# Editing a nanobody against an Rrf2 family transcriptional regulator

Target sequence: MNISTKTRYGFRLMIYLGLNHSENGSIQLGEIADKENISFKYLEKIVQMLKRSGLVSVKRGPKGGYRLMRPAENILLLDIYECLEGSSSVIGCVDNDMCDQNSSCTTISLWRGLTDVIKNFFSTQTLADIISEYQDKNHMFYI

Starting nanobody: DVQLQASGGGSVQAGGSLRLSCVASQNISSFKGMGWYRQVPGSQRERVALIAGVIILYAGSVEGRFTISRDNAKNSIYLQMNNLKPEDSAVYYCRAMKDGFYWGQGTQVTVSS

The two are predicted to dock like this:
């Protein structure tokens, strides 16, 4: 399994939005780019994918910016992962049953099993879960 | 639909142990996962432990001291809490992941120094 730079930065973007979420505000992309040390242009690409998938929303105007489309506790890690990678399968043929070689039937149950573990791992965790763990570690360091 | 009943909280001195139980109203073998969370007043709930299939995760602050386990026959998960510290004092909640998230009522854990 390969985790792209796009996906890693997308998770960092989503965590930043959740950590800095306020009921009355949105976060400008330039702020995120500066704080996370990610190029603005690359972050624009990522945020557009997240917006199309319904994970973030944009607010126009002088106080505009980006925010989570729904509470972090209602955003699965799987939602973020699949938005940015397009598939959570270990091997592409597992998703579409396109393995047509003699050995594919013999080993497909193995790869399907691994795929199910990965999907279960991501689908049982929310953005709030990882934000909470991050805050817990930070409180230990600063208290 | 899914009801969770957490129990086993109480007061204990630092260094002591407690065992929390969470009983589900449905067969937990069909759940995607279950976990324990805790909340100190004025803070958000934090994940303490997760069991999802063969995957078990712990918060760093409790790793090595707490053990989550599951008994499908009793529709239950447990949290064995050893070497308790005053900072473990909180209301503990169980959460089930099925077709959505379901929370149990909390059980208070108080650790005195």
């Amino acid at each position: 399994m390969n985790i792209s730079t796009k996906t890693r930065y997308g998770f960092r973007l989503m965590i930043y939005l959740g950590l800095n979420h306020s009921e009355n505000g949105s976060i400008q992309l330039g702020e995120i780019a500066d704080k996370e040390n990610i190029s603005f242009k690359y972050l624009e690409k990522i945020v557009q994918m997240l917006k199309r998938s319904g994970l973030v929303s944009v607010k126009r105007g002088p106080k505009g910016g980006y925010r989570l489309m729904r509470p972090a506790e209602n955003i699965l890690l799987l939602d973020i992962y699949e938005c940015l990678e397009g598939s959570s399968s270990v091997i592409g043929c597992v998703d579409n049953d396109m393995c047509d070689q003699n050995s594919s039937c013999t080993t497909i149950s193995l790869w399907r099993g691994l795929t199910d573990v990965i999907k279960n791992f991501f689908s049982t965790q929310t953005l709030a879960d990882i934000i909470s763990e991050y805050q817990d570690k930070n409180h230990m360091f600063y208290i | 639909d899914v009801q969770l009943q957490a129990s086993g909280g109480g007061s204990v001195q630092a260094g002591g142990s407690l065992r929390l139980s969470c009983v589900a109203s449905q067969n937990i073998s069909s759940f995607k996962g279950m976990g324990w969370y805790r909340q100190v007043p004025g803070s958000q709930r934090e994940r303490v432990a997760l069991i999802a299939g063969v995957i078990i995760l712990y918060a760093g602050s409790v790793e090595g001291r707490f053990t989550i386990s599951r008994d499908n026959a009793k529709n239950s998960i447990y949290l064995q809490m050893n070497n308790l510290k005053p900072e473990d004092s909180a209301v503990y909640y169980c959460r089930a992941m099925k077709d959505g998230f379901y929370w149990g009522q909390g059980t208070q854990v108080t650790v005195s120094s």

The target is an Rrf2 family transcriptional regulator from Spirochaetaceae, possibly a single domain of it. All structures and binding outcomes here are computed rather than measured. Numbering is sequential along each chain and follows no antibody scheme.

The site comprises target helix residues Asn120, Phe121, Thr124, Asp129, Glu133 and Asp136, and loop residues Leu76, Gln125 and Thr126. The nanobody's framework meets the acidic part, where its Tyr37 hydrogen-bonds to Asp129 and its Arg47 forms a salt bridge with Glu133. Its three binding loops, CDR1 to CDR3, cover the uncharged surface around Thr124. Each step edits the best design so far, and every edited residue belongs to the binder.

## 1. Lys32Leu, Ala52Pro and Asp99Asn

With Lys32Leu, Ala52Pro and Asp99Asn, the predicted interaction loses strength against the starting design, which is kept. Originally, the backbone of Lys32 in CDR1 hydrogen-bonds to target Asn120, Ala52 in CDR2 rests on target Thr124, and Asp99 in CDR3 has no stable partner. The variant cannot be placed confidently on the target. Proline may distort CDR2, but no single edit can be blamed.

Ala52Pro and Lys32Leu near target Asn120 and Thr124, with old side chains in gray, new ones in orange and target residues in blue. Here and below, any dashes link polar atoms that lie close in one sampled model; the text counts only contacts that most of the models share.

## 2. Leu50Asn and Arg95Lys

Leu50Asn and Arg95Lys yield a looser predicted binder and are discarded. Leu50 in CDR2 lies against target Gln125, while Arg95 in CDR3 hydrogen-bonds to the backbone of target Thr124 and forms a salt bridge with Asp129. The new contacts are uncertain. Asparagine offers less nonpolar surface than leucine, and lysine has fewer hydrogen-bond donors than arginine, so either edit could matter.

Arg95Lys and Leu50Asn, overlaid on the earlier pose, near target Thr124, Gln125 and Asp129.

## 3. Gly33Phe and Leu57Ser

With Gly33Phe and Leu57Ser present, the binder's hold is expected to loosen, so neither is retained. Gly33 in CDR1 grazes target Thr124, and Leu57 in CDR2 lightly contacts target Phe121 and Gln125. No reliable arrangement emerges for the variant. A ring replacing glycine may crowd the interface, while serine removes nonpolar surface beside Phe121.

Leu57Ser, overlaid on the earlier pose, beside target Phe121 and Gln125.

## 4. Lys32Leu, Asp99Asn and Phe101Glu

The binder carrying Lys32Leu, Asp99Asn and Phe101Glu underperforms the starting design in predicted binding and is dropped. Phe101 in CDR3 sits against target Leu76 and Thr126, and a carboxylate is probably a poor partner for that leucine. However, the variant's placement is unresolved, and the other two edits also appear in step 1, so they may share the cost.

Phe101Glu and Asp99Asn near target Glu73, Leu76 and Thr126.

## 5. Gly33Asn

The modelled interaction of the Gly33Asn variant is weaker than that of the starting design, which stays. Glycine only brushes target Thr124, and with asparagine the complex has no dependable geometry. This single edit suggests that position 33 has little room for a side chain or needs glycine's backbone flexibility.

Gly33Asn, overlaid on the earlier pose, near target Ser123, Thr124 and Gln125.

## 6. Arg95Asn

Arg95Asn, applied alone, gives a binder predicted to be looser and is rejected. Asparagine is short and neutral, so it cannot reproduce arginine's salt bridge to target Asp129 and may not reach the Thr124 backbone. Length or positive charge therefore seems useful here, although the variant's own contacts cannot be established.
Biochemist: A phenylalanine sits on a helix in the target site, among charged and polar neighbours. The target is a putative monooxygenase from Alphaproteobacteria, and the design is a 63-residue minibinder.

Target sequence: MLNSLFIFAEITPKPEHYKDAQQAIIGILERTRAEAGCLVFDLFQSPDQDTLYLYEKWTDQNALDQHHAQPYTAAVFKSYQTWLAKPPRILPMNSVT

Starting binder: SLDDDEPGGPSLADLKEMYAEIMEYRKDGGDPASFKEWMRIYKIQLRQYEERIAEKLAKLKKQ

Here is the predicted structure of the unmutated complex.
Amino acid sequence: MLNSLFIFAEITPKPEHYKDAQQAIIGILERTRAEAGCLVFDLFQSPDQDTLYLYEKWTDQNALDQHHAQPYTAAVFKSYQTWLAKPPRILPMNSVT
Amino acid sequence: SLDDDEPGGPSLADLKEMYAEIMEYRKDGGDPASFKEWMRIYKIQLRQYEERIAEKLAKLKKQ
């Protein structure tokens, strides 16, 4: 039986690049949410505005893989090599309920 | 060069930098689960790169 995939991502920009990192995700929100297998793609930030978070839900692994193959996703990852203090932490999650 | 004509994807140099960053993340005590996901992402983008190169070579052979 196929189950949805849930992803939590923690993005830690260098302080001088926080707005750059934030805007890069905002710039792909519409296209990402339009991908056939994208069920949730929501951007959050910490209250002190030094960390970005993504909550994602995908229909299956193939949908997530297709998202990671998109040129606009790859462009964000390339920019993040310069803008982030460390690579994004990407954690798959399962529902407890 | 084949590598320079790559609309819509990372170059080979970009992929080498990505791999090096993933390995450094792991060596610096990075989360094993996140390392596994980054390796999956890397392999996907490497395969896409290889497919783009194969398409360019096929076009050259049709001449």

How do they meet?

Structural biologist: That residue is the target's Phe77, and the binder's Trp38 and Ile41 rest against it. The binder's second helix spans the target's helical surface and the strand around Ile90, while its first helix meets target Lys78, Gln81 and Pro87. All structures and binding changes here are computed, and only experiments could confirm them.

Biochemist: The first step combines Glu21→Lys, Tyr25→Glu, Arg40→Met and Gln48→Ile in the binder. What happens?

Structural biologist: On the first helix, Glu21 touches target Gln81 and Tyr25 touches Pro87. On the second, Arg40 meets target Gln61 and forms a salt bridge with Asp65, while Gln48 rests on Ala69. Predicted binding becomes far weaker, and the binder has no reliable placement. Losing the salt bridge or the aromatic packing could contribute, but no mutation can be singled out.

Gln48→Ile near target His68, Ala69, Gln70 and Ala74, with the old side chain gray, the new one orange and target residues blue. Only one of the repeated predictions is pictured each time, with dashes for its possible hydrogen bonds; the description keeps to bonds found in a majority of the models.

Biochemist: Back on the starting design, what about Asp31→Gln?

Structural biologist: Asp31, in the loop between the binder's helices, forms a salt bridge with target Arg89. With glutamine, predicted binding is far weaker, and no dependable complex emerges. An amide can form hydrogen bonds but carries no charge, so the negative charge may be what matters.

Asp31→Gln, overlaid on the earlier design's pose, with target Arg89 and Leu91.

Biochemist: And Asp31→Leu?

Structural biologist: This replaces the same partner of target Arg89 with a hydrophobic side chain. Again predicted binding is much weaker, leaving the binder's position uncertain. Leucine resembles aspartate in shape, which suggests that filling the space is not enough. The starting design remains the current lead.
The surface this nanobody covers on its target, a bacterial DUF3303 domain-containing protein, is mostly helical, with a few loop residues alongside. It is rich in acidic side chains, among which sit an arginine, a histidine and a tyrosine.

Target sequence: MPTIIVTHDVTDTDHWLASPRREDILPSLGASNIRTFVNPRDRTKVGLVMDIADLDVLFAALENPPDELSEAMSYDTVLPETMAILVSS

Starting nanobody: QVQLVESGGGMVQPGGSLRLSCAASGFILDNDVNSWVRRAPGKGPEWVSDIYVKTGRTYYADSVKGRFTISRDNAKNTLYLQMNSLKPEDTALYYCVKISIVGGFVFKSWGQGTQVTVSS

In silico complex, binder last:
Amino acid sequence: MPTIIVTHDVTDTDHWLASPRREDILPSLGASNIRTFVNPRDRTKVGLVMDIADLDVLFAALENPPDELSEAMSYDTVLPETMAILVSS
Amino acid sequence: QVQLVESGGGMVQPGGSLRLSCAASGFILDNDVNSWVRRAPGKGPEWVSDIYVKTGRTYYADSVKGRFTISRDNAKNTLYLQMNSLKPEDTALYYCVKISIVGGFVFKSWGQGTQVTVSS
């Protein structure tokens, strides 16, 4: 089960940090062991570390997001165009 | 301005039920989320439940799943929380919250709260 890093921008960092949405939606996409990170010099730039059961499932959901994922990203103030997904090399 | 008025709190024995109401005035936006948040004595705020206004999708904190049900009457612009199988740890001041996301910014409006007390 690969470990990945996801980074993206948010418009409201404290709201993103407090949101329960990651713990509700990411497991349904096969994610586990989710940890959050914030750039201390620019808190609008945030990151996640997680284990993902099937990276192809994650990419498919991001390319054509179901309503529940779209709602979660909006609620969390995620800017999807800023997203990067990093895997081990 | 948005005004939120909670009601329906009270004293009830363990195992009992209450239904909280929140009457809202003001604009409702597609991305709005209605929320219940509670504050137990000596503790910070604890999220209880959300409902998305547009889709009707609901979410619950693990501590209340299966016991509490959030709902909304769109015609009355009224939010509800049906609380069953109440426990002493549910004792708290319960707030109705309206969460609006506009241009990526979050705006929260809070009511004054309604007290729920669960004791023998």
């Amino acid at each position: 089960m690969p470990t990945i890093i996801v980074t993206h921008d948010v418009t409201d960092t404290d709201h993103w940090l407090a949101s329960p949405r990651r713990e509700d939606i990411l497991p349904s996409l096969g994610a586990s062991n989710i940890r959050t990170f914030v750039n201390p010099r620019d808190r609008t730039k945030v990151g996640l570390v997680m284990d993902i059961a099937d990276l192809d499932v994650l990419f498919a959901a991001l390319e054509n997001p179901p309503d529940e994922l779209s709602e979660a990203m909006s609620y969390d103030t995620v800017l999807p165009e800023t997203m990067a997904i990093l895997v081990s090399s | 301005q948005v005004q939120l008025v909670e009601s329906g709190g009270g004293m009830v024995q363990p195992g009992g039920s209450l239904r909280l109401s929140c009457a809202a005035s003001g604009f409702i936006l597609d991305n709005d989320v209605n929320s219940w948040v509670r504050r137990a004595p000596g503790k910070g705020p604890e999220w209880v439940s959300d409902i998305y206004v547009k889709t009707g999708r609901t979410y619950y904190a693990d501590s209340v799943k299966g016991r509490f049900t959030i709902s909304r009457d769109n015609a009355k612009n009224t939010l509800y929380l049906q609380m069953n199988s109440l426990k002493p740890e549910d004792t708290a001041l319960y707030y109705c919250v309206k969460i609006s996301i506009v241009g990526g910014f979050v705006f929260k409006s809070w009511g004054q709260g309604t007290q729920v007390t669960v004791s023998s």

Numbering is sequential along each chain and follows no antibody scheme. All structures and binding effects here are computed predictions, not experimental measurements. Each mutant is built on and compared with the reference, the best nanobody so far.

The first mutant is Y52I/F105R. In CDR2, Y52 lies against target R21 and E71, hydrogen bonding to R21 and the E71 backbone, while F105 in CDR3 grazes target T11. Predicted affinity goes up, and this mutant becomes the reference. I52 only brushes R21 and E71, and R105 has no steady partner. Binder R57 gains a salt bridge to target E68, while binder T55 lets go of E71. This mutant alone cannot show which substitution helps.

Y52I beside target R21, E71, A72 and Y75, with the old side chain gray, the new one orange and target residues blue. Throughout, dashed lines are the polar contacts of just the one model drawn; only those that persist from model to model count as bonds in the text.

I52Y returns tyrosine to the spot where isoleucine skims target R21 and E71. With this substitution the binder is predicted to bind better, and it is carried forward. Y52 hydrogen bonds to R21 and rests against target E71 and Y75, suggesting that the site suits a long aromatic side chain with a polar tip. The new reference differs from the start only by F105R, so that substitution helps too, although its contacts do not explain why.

========================================================================

Please output exactly the lines between the one holding "Biochemist: Back on" and the one holding "Structural biologist: Asp31, in" in the records above, inclusive, and nothing more.

[WRITTEN RESPONSE]:
Biochemist: Back on the starting design, what about Asp31→Gln?

Structural biologist: Asp31, in the loop between the binder's helices, forms a salt bridge with target Arg89. With glutamine, predicted binding is far weaker, and no dependable complex emerges. An amide can form hydrogen bonds but carries no charge, so the negative charge may be what matters.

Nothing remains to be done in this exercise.